SEOUL, - Seorang biksu Buddha yang berasal Korea Selatan dalam keadaan kritis setelah melakukan aksi bakar diri. Demikian disampaikan pemerintah Korsel, Minggu (8/1/2017).
Biksu berusia 64 tahun tersebut melakukan aksi bakar diri sebagai protes kesepakatan kompensasi antara Jepang dan Korea Selatan terkait budak seks di masa Perang Dunia II.
Biksu itu mengalami luka bakar tingkat tiga di segala tubuhnya dan kerusakan serius di berbagai organ vitalnya.
Saat ini dia dalam keadaan tidak sadarkan diri dan tidak cuma mampu bernapas dengan disokong alat bantu.

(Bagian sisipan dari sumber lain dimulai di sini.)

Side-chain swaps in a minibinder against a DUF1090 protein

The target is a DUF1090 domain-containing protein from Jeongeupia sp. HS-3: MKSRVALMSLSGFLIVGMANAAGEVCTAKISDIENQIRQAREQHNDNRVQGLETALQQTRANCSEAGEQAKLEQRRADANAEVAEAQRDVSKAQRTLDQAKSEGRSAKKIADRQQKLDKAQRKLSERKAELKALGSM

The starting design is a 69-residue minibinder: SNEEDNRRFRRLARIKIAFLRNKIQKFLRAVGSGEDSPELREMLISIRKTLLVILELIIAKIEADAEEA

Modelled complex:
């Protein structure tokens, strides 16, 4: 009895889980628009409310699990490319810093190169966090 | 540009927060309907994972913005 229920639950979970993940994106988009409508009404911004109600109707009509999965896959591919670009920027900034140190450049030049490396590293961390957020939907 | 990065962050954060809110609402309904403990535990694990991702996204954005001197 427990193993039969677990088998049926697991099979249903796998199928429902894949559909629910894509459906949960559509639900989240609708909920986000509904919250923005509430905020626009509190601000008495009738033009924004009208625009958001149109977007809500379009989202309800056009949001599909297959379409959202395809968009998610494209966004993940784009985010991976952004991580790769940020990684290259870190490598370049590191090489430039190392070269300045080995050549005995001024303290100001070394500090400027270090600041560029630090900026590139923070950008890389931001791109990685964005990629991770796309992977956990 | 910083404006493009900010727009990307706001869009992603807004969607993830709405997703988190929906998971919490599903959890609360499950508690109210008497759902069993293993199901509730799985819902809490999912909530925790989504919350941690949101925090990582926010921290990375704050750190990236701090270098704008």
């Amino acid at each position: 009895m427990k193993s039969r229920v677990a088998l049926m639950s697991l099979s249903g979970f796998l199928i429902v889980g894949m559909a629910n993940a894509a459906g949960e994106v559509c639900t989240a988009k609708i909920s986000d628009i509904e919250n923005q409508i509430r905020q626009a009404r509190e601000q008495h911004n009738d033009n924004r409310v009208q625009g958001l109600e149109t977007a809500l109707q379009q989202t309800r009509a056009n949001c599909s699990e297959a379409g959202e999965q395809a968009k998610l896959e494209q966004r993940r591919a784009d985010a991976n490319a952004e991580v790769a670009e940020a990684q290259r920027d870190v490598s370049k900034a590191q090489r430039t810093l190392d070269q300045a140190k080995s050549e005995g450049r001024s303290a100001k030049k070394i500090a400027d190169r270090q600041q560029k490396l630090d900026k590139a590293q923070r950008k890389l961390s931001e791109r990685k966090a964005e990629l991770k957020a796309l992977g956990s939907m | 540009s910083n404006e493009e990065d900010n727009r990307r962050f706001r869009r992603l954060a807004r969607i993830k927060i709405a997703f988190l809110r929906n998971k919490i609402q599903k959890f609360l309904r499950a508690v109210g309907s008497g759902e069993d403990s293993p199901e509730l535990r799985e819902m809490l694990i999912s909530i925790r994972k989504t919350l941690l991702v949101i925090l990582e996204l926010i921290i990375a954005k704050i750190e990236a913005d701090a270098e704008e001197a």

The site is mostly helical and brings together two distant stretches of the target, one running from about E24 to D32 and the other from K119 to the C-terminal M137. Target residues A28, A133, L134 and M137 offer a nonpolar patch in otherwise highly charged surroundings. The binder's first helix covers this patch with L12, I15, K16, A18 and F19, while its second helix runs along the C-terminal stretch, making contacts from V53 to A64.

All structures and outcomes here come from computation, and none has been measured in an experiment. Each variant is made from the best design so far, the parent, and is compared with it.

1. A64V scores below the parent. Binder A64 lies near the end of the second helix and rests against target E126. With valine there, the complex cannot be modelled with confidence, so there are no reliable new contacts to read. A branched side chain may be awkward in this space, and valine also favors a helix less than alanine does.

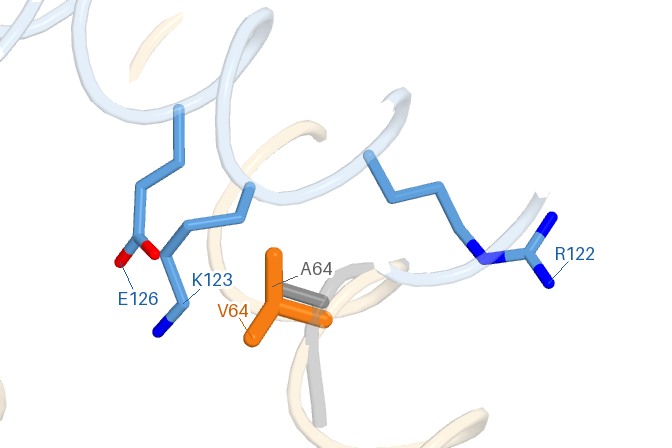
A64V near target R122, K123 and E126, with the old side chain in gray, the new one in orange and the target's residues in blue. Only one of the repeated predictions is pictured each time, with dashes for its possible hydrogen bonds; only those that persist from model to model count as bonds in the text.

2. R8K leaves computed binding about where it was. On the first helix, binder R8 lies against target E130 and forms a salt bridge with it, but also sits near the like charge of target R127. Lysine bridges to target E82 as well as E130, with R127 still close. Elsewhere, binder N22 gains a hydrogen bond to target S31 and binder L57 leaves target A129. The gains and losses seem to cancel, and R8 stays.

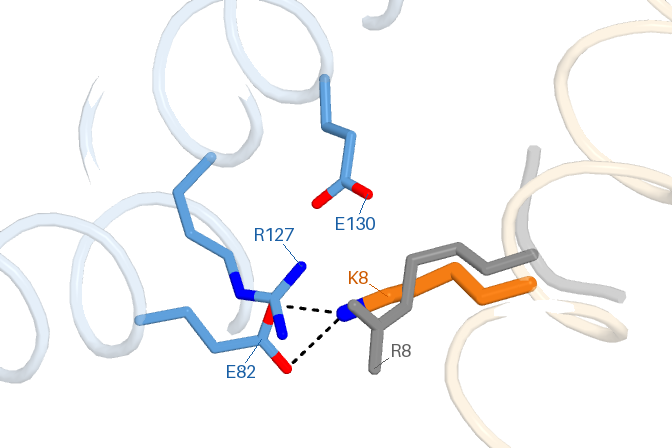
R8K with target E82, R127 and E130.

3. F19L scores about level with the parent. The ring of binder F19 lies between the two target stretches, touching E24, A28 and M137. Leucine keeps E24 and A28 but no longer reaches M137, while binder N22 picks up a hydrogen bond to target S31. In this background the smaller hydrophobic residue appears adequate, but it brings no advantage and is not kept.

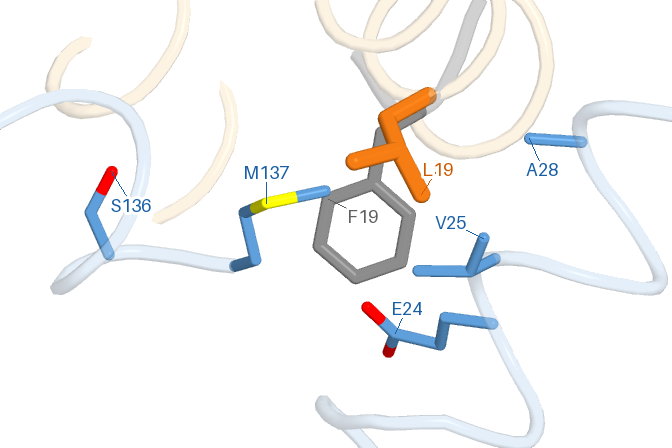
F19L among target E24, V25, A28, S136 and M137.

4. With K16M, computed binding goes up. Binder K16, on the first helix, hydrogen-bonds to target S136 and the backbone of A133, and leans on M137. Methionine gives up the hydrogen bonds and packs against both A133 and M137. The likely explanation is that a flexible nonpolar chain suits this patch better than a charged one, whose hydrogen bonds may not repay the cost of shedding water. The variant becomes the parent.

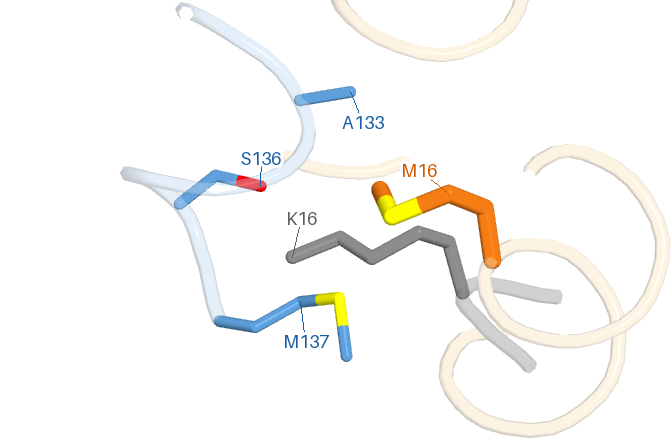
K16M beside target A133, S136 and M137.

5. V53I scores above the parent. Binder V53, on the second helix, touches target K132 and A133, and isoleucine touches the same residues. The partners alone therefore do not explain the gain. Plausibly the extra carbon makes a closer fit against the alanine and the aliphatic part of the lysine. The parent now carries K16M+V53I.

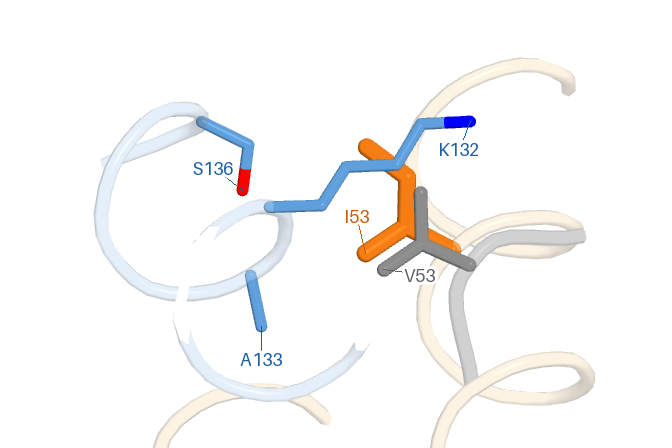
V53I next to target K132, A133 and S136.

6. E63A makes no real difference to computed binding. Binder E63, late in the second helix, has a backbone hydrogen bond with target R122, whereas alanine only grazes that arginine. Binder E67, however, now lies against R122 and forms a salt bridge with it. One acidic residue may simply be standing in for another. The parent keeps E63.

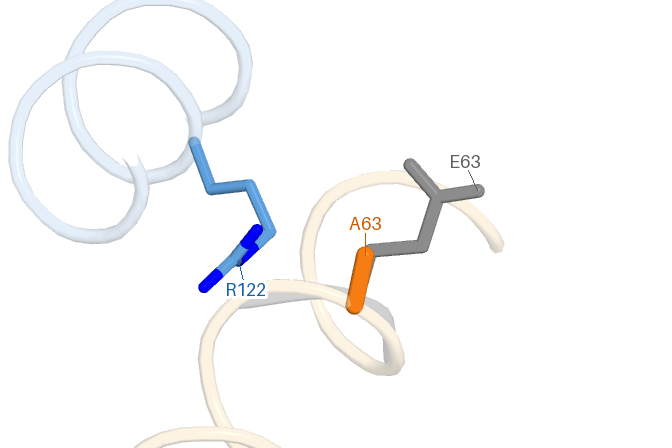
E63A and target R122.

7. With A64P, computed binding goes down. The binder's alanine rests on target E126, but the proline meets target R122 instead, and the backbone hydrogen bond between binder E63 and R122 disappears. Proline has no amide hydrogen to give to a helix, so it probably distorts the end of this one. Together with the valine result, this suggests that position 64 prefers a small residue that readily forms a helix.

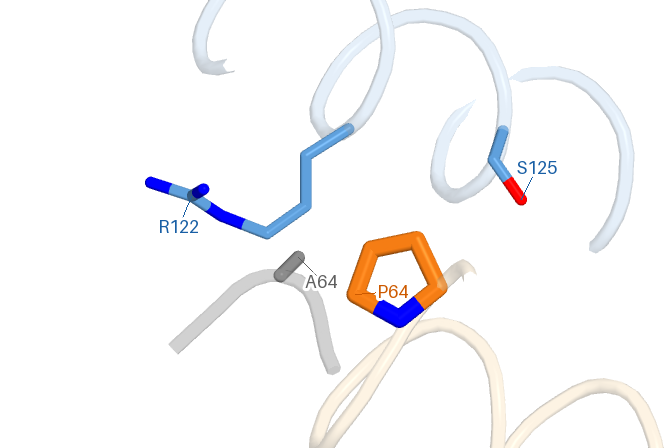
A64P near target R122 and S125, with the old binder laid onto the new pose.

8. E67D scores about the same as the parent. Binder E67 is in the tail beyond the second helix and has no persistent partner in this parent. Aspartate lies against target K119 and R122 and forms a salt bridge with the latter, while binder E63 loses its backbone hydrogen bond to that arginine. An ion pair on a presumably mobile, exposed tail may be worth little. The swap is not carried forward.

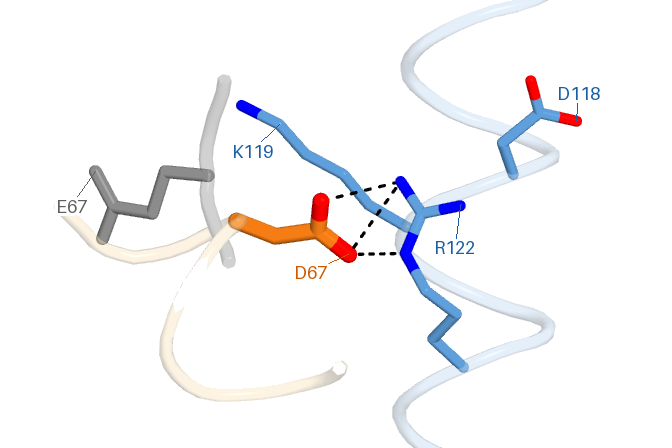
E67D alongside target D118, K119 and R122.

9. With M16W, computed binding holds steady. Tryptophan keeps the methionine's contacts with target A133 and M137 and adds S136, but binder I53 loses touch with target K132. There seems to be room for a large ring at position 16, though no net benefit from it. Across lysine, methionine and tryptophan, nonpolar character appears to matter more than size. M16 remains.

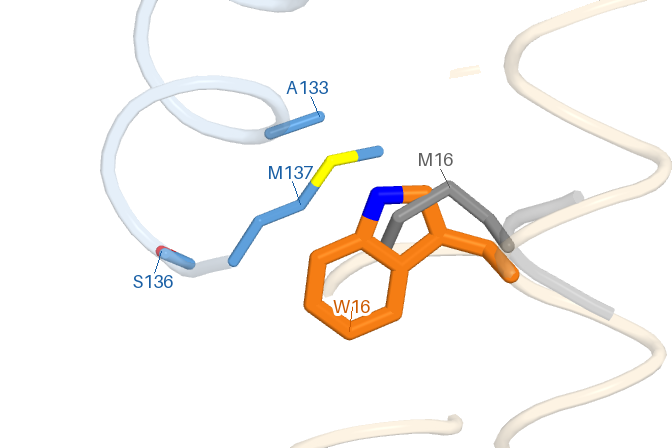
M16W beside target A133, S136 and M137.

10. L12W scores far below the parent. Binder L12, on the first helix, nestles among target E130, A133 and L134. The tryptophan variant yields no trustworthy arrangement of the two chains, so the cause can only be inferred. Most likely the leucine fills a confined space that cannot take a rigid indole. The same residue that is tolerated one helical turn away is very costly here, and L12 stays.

Demikian staf RS Universitas Nasional Seoul.
Aksi bakar diri itu terjadi pada Sabtu (7/1/2017), dalam sebuah aksi unjuk rasa di Seoul yg menyerukan pemberhentian Presiden Park Geun-hye.

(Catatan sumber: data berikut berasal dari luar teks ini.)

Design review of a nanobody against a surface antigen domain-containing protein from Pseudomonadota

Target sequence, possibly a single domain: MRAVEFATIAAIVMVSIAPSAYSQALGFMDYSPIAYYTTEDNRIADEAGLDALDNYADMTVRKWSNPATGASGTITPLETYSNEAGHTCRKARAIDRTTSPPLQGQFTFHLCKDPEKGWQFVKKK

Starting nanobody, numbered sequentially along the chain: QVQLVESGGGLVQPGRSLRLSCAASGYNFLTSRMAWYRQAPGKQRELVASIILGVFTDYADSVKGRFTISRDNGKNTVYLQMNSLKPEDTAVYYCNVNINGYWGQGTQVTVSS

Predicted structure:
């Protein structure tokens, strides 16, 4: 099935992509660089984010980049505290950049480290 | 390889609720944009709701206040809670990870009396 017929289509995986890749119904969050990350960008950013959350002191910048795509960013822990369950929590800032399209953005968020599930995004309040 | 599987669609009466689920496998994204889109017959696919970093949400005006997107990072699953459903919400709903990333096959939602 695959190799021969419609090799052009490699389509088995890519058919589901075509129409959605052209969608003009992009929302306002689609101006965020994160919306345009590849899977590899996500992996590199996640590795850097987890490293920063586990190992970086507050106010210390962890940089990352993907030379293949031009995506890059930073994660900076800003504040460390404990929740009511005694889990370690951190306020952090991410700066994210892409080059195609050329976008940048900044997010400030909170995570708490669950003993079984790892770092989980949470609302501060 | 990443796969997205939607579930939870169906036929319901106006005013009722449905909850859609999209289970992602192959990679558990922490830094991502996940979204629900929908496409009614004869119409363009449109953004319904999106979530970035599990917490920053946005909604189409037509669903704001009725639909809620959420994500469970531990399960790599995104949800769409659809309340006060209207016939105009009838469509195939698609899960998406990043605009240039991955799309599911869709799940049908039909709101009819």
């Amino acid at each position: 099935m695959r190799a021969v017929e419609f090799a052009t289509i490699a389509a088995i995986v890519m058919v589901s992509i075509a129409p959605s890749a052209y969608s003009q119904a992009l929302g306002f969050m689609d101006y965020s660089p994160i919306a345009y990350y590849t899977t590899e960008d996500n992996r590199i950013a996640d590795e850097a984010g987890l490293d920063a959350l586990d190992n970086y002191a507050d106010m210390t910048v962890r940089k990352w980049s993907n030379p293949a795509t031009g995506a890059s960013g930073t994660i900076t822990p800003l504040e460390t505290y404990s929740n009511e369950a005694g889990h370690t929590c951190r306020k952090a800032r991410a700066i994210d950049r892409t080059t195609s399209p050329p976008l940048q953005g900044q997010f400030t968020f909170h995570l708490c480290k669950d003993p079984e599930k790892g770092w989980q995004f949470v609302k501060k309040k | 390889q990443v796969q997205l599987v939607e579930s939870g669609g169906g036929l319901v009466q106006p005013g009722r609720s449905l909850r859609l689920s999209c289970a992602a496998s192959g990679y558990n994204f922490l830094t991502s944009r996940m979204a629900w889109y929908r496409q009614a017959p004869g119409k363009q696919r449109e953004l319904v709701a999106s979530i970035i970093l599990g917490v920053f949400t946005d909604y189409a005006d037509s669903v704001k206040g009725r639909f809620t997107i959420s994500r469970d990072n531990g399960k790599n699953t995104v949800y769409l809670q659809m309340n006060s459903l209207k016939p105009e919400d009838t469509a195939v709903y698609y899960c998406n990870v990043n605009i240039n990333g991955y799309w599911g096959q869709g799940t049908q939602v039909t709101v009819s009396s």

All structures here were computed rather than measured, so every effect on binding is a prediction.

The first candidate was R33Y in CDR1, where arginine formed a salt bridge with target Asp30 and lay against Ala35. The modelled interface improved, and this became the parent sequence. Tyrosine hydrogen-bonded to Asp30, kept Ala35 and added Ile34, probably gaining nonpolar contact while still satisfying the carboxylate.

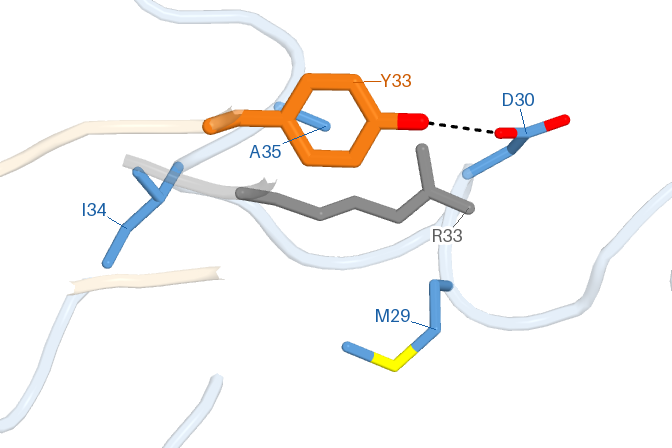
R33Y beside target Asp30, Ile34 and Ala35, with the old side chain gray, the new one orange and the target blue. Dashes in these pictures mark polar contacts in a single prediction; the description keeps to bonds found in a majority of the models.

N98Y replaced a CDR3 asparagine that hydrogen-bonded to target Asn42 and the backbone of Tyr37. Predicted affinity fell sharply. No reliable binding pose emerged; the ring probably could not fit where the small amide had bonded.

Dalam catatannya, biksu itu menyebut Park sebagai pengkhianat terkait kesepakatan yg ditekennya bersama Jepang pada 2015.
Kesepakatan itu terkait upaya bagi mencari penyelesaian dan kompensasi terhadap sengketa lama Jepang dan Korea Selatan terkait para perempuan Korea yg menjadi budak seks tentara Jepang di masa Perang Dunia II.
Dalam kesepakatan itu, Jepang berjanji mulai membiayai sebuah yayasan yg berbasis di Seoul yg mulai membantu para korban perang itu.
Sementara itu, Korea Selatan berjanji mulai menghentikan kritikannya terhadap Jepang terkait persoalan ini.
Selain itu, pemerintahan Park juga berjanji mulai memerhatikan keluhan Tokyo terkait patung perunggu yg mengisahkan perbudakan seks di masa perang.
Patung itu didirikan tepat di depan kedutaan besar Jepang di Seoul sebagai bentuk kritik dan protes atas kekejaman di masa dulu itu.
Namun, kesepakatan itu selalu menuai kritik di Korea Selatan karena dianggap disepakati tanpa berkonsultasi dengan para korban atau keluarganya.
Para mahasiswa bahkan selama hampir sesuatu tahun melakukan aksi duduk di sekitar patung itu agar tak dirubuhkan pemerintahan Presiden Park.
Pada Jumat lalu, pemerintah Jepang sangat berang saat sebuah patung serupa didirikan di depan kantor konsulat Jepang di kota Busan.
Alhasil, Jepang menarik duta besarnya di Korea Selatan dan menunda seluruh pembicaraan terkait perekonomian.